■ Task directions
From the entries below, gather every line containing the string "near".

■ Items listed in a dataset
== Segment start ==

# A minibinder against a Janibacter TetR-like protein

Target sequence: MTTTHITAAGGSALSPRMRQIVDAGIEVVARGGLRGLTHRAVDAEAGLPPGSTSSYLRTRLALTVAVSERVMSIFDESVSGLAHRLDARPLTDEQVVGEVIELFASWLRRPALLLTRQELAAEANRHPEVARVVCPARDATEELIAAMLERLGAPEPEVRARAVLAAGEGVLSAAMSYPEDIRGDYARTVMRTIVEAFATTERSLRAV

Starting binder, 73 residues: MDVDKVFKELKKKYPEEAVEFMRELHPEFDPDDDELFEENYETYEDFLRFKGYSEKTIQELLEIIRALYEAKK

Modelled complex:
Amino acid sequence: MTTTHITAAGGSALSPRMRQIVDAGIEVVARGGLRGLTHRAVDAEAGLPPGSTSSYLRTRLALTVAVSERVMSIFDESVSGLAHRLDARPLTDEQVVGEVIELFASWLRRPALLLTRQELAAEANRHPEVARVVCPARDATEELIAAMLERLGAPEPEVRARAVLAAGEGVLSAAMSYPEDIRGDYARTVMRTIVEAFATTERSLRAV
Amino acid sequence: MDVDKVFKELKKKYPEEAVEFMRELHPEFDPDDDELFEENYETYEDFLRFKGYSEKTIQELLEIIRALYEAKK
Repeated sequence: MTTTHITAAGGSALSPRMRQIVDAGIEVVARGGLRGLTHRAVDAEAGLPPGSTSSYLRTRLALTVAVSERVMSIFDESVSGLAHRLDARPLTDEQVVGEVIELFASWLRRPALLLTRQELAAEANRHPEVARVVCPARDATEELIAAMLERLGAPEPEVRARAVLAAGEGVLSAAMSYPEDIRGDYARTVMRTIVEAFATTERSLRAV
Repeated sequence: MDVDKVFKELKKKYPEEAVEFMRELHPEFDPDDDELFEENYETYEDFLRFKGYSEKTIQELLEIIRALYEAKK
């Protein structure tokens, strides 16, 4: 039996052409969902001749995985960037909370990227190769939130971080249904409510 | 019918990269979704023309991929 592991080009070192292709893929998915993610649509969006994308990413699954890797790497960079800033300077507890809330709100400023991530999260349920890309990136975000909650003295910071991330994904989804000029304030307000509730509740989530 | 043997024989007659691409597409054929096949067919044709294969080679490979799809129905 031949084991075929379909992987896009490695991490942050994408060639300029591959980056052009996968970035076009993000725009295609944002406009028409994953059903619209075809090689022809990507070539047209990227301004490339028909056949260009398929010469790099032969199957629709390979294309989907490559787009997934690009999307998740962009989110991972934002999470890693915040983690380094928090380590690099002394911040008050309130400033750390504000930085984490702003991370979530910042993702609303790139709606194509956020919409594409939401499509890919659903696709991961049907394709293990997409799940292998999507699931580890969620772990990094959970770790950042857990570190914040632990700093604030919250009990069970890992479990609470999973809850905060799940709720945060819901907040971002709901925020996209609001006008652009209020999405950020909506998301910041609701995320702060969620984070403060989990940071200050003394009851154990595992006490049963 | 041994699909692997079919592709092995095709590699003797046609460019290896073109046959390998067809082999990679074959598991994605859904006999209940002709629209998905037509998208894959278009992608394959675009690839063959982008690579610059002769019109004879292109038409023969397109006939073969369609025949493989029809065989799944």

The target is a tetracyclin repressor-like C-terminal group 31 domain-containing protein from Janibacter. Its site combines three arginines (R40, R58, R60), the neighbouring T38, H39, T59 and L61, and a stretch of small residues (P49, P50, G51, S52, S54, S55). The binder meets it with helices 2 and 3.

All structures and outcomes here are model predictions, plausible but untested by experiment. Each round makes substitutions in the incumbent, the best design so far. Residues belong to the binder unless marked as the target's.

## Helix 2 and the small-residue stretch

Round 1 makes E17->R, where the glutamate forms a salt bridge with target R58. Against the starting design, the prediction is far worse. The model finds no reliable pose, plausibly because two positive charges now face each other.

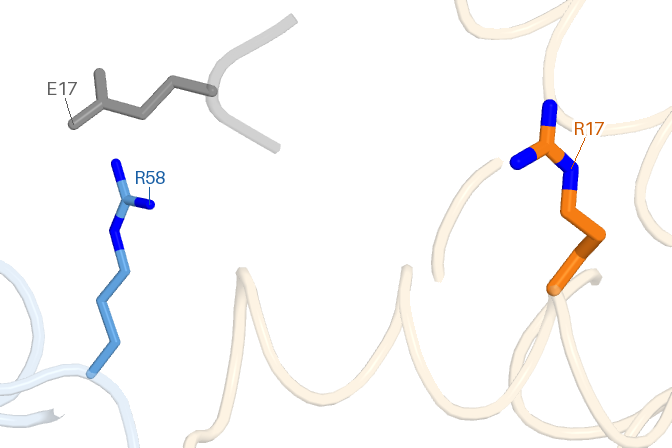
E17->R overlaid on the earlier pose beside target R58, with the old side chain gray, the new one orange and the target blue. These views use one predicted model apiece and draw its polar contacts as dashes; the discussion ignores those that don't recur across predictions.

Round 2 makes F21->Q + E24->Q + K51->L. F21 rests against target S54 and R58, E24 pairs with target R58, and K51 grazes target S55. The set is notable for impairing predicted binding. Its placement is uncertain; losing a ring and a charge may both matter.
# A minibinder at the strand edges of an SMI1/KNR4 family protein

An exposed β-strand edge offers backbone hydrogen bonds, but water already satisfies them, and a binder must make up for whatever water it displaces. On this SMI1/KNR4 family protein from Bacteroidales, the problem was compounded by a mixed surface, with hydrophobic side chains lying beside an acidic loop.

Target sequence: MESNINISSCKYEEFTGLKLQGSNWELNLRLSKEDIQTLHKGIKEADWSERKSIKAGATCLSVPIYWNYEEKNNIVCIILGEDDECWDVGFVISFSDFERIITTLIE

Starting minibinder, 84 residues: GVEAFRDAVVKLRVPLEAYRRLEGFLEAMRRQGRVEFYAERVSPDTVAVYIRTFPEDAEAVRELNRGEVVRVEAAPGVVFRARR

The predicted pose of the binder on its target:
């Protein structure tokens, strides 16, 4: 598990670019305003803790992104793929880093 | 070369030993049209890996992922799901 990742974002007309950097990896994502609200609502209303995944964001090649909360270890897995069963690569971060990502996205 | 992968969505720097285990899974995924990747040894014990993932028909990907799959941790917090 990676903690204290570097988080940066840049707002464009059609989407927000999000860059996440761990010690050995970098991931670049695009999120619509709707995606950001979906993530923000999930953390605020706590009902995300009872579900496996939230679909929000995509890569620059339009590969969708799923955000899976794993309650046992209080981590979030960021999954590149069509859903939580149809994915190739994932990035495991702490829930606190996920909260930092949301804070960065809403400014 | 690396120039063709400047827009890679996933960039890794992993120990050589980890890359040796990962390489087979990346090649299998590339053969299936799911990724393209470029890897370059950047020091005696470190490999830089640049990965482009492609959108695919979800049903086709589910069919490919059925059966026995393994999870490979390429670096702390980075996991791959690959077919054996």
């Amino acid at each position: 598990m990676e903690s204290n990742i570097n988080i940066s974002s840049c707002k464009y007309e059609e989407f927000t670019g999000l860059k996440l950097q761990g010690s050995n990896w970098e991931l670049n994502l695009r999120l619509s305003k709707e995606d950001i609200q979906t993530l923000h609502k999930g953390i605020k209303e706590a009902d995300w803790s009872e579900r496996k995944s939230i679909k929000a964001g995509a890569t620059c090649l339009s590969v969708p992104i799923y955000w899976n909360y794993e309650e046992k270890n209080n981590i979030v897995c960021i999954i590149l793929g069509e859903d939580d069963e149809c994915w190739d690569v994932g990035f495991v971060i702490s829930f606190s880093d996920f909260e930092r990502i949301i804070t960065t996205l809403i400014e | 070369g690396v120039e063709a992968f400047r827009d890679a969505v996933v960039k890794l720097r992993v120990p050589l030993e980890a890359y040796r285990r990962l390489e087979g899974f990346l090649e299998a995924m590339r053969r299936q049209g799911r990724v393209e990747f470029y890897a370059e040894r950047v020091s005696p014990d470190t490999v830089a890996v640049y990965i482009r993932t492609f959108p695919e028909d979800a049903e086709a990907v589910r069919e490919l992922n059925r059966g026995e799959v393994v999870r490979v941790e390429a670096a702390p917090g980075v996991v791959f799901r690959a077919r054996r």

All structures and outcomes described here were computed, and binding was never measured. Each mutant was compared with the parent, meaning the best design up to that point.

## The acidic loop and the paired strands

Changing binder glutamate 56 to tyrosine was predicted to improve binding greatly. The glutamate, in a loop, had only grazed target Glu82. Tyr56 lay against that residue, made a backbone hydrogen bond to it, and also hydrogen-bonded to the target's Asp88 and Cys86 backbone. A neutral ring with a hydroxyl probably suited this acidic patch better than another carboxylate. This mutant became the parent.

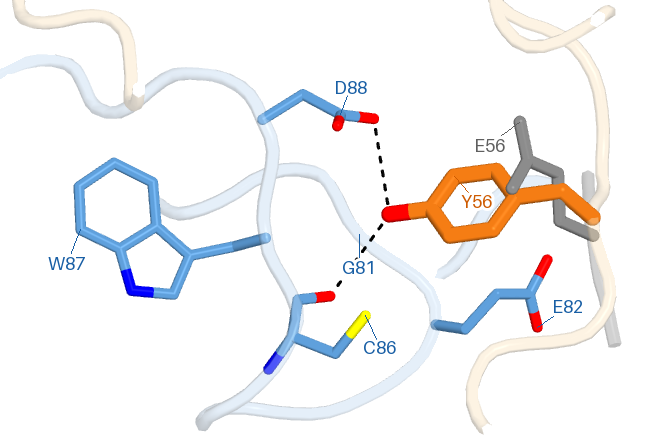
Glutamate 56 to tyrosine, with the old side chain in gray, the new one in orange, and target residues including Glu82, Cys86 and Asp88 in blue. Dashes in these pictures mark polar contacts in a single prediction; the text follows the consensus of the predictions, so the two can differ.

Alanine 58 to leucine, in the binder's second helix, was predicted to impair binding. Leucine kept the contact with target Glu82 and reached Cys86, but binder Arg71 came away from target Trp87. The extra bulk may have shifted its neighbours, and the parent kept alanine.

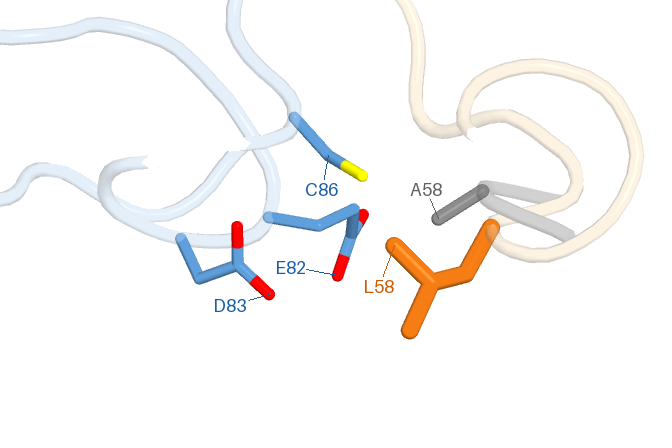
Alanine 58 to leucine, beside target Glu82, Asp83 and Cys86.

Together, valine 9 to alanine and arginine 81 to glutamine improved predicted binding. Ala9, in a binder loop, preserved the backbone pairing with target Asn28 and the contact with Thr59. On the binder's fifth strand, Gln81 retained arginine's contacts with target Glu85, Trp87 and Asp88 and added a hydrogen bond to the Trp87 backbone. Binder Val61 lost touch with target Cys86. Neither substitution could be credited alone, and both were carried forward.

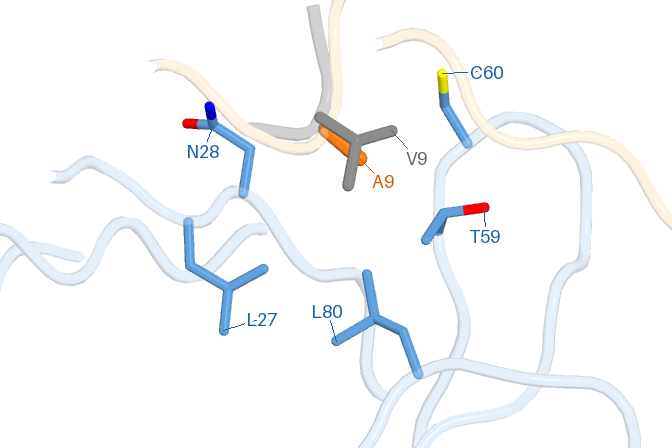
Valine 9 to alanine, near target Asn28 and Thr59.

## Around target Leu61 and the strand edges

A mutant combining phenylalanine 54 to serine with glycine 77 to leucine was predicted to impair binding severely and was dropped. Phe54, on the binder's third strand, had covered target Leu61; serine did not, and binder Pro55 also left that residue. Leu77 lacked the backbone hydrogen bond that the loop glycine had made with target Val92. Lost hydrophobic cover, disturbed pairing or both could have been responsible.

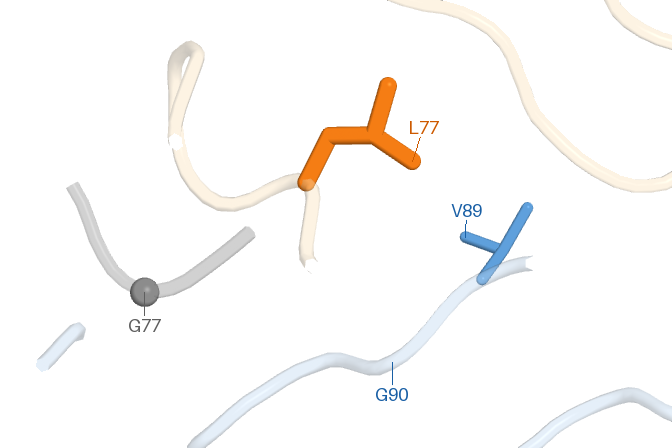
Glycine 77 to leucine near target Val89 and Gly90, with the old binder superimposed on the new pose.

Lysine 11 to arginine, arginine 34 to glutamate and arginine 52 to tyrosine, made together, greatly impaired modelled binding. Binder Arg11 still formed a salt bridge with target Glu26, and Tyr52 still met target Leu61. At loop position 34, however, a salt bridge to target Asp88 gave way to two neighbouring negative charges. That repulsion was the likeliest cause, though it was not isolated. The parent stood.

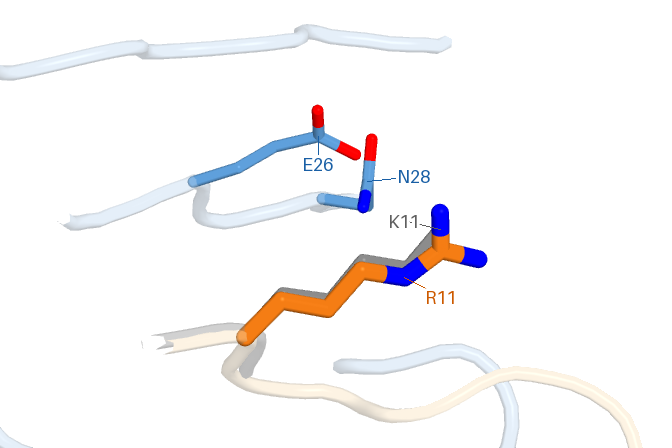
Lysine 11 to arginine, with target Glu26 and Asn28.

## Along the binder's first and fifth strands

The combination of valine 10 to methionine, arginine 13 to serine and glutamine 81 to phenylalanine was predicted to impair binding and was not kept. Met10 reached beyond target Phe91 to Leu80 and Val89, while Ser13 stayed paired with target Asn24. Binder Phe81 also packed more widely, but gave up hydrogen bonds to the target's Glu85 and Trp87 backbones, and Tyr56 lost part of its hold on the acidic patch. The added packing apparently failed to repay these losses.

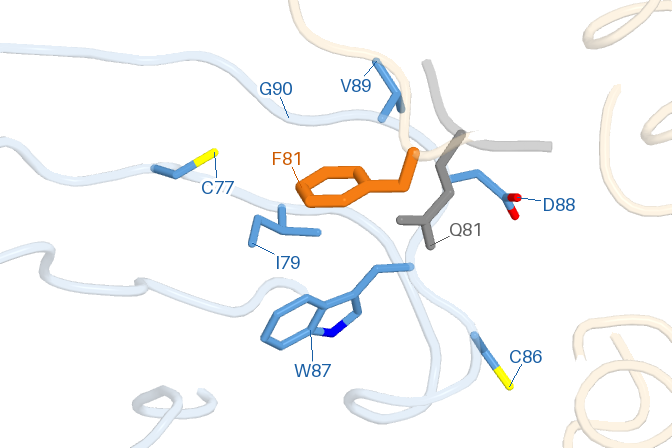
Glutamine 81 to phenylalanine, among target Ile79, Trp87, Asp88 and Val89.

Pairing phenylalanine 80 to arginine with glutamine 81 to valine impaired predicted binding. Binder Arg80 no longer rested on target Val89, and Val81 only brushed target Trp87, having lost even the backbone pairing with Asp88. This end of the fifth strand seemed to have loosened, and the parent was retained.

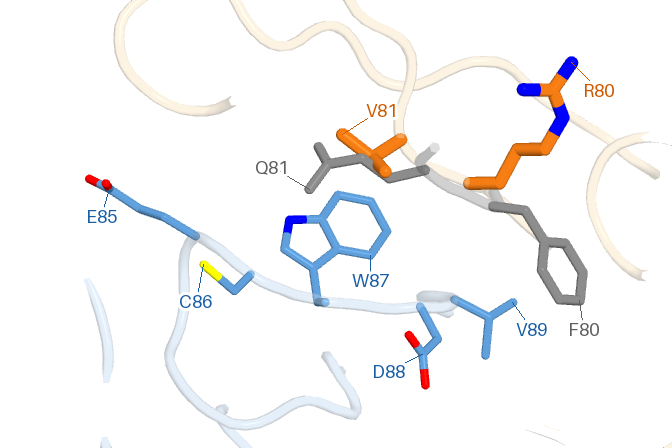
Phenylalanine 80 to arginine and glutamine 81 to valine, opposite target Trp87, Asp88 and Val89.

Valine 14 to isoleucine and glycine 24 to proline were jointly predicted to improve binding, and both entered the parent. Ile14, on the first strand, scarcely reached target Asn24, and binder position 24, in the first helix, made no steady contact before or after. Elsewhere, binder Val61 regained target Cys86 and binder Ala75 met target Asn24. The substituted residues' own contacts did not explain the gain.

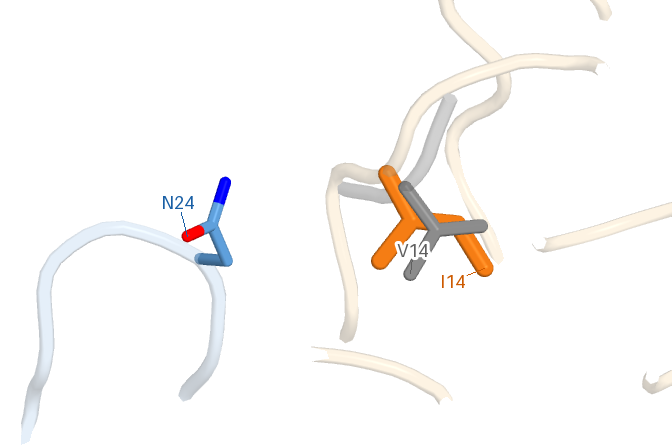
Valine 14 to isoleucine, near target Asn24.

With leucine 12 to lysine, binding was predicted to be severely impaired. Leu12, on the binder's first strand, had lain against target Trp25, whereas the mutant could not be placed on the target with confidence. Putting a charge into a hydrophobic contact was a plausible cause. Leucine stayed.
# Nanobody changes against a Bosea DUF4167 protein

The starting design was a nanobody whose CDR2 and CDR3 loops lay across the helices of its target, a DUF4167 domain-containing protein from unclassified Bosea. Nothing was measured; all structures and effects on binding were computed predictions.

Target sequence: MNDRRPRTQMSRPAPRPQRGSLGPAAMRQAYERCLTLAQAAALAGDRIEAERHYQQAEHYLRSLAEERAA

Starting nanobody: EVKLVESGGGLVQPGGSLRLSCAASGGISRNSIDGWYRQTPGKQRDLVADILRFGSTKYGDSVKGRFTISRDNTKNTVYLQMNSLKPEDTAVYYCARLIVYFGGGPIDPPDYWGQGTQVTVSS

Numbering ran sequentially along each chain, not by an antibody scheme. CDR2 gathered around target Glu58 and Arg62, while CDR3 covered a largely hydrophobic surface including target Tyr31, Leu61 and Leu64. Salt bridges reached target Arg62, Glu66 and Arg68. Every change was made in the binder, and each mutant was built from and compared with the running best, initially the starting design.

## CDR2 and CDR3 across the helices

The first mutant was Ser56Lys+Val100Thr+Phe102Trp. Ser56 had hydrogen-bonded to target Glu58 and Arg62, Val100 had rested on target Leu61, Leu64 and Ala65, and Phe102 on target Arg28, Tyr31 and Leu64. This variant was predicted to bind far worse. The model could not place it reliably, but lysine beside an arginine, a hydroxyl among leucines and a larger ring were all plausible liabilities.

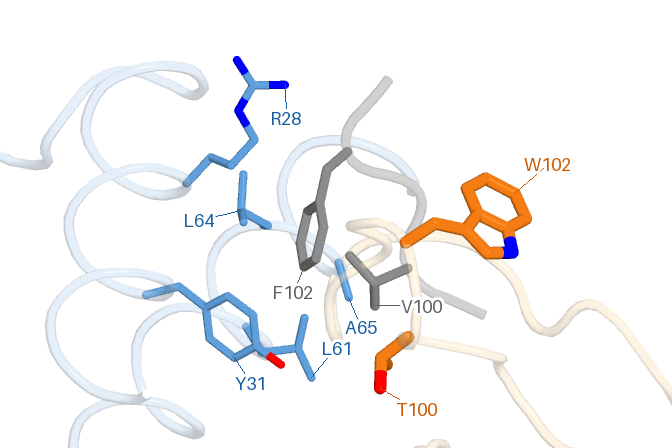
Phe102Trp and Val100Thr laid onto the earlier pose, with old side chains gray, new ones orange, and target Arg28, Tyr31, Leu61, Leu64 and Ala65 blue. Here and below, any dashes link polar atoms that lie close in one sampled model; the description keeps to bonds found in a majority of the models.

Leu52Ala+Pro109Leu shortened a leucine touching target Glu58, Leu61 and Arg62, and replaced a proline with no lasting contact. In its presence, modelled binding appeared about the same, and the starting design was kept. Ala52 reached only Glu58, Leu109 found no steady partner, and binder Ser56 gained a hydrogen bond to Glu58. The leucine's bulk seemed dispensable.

== Segment end ==

■ Response to this task
Valine 9 to alanine, near target Asn28 and Thr59.
Glycine 77 to leucine near target Val89 and Gly90, with the old binder superimposed on the new pose.
Valine 14 to isoleucine, near target Asn24.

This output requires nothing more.